▸ Brief: Exactly and only the lines from the one containing "Would a mutant" through the close of the entries below are to be set down.

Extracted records
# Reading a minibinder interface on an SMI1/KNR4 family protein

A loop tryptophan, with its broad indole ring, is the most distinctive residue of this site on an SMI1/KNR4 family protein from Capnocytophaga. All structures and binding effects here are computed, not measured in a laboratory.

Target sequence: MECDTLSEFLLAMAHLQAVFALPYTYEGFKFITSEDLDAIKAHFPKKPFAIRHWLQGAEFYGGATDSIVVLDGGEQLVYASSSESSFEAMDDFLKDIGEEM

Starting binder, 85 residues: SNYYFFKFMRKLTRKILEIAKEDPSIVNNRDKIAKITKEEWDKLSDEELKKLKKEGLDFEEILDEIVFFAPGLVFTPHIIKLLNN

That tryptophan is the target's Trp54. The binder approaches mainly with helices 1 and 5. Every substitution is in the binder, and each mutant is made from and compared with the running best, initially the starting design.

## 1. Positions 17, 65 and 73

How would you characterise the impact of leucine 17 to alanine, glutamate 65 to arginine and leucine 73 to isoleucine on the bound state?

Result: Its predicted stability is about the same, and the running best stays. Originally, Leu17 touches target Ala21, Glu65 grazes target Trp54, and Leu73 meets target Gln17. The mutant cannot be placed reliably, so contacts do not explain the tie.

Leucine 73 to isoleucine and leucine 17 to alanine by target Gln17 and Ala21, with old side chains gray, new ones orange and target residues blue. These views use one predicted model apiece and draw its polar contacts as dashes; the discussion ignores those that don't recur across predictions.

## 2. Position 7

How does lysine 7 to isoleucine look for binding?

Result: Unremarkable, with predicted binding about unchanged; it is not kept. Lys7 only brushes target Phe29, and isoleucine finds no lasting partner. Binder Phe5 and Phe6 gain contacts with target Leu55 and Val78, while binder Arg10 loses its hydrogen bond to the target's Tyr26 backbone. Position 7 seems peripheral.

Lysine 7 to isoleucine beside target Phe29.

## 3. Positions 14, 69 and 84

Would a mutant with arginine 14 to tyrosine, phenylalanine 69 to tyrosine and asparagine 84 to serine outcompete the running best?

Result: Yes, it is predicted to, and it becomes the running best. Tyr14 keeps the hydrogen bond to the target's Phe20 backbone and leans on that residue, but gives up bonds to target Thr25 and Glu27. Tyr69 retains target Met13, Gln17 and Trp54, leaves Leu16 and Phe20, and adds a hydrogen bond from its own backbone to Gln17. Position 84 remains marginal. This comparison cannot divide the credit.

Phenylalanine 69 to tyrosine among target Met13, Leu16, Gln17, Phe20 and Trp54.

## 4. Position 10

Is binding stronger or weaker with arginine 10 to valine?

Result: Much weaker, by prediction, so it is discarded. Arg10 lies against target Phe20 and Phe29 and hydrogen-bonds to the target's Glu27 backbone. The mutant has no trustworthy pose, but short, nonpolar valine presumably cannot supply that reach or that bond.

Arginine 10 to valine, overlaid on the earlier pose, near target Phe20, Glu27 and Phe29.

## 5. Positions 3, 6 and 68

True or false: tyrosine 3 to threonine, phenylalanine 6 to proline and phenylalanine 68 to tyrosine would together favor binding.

▸ Result for this exercise:
Would a mutant with arginine 14 to tyrosine, phenylalanine 69 to tyrosine and asparagine 84 to serine outcompete the running best?

Result: Yes, it is predicted to, and it becomes the running best. Tyr14 keeps the hydrogen bond to the target's Phe20 backbone and leans on that residue, but gives up bonds to target Thr25 and Glu27. Tyr69 retains target Met13, Gln17 and Trp54, leaves Leu16 and Phe20, and adds a hydrogen bond from its own backbone to Gln17. Position 84 remains marginal. This comparison cannot divide the credit.

Phenylalanine 69 to tyrosine among target Met13, Leu16, Gln17, Phe20 and Trp54.

## 4. Position 10

Is binding stronger or weaker with arginine 10 to valine?

Result: Much weaker, by prediction, so it is discarded. Arg10 lies against target Phe20 and Phe29 and hydrogen-bonds to the target's Glu27 backbone. The mutant has no trustworthy pose, but short, nonpolar valine presumably cannot supply that reach or that bond.

Arginine 10 to valine, overlaid on the earlier pose, near target Phe20, Glu27 and Phe29.

## 5. Positions 3, 6 and 68

True or false: tyrosine 3 to threonine, phenylalanine 6 to proline and phenylalanine 68 to tyrosine would together favor binding.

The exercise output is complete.